4.7. Drug Release Kinetics

Drug release behavior from prepared TCZ-loaded TEG was studied by applying different kinetics models for elaborating the mechanism of drug release either by diffusion, erosion, or swelling. The zero-order, first-order, Higuchi, and Korsmeyer–Peppas release models are calculated using Equations (12)–(15).

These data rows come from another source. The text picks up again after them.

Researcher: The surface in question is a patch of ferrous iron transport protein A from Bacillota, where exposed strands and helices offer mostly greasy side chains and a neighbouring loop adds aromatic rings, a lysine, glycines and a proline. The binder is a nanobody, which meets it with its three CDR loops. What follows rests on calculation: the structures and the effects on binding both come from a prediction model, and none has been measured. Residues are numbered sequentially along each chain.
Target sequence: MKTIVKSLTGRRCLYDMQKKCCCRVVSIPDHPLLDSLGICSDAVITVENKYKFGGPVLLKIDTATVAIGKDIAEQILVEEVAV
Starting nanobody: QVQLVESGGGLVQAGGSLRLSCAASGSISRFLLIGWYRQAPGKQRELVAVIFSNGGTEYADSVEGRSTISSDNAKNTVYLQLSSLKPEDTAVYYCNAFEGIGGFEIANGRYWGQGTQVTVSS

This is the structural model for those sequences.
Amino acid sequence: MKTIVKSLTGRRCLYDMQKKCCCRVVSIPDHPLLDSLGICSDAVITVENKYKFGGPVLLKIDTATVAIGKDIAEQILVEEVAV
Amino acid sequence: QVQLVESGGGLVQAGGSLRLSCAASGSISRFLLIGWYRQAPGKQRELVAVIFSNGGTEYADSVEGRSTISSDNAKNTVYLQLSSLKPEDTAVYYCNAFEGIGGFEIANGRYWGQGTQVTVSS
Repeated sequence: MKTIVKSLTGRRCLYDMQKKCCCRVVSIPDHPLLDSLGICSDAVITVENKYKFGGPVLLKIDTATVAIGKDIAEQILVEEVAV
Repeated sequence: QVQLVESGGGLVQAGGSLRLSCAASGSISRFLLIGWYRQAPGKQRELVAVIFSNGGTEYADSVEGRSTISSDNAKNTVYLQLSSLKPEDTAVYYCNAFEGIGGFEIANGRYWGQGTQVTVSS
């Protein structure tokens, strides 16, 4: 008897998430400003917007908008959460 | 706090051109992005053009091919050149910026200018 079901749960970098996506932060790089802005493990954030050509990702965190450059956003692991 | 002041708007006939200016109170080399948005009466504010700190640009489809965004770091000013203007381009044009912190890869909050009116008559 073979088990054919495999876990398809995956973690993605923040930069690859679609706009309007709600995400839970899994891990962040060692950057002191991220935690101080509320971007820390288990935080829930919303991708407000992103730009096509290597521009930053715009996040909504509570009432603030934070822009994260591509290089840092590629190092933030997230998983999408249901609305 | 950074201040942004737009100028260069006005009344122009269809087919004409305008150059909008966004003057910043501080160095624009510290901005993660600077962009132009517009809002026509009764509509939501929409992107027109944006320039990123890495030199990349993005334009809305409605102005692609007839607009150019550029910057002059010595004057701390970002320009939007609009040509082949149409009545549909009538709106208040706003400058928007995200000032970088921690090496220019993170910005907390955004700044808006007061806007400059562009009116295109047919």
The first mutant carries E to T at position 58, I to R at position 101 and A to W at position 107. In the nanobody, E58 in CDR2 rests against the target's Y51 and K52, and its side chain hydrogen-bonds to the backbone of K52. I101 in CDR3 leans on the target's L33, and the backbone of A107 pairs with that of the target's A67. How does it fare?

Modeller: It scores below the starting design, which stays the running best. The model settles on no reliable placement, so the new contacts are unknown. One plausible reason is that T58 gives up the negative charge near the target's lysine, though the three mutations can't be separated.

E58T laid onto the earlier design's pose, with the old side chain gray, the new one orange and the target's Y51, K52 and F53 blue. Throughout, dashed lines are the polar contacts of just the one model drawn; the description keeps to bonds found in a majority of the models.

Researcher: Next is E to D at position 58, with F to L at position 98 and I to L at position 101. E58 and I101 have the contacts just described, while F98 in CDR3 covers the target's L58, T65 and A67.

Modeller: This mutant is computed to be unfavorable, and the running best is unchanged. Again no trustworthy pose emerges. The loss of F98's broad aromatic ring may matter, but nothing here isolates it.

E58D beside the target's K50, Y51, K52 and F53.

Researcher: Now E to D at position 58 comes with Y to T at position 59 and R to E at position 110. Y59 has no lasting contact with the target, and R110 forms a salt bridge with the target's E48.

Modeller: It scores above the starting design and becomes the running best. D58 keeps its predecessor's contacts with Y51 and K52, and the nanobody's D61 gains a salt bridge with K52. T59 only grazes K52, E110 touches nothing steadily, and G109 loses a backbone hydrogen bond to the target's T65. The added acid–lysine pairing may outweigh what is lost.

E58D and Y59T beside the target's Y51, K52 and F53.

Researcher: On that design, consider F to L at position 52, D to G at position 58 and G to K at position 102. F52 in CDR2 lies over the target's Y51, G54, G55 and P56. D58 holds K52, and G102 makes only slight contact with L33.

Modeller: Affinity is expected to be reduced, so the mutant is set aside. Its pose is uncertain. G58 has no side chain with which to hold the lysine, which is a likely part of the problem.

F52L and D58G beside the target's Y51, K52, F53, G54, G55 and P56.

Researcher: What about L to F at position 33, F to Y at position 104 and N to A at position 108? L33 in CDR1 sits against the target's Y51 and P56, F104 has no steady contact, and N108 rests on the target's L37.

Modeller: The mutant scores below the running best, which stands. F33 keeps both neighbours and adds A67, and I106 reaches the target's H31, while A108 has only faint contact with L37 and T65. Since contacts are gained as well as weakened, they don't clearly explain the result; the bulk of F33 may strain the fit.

$${\mathrm{F}}_{\mathrm{t}}={\mathrm{K}}_{\mathrm{O}}\mathrm{t}$$

(12)

$${\mathrm{l}}_{\mathrm{n}}\left(1-\mathrm{F}\right)=-{\mathrm{K}}_1\mathrm{t}$$

(13)

$$\mathrm{F}={\mathrm{K}}_2{\mathrm{t}}_{1/2}$$

(14)

$$\frac{{\mathrm{M}}_{\mathrm{t}}}{\mathrm{M}}={\mathrm{K}}_3{\mathrm{t}}_{\mathrm{n}}$$

(15)

Initial fractions F_t and F represent the release of a fraction of the substance at time “t”. The zero, first, Higuchi, and Korsmeyer–Peppas release constants are K_o, K₁, K₂, and K₃. M, M_t, and n represent the equilibrium water absorption mass, time (t), and release exponent.

4.8. In Vitro Antifungal Activity

The determination of minimal inhibitory concentration (MIC) values for the TCZ-loaded TEG04 formulation, ethanolic solution of TCZ, and TCZ-loaded TEs was conducted using the Micro Broth dilution assay, following the guidelines given by NCCLS (2001) [50]. The experiments were conducted using Sabouraud dextrose broth and Mueller–Hinton broth as the test media. The microplates were inoculated with standard strain suspensions containing 10⁶ colony-forming units per mL. The plates containing the fungus strain were subjected to incubation at a temperature of 30 °C for a duration of 48 h. The inoculum was introduced onto microdilution plates with drug solutions ranging from 0.1 µg/mL to 35 µg/mL. The plates were then placed in an incubator at a temperature of 30 ± 5 °C for a duration of 1 to 2 days. The minimal fungicidal concentration (MFC) is a metric used to quantify the lowest concentration of a medicine required to effectively eliminate fungal organisms.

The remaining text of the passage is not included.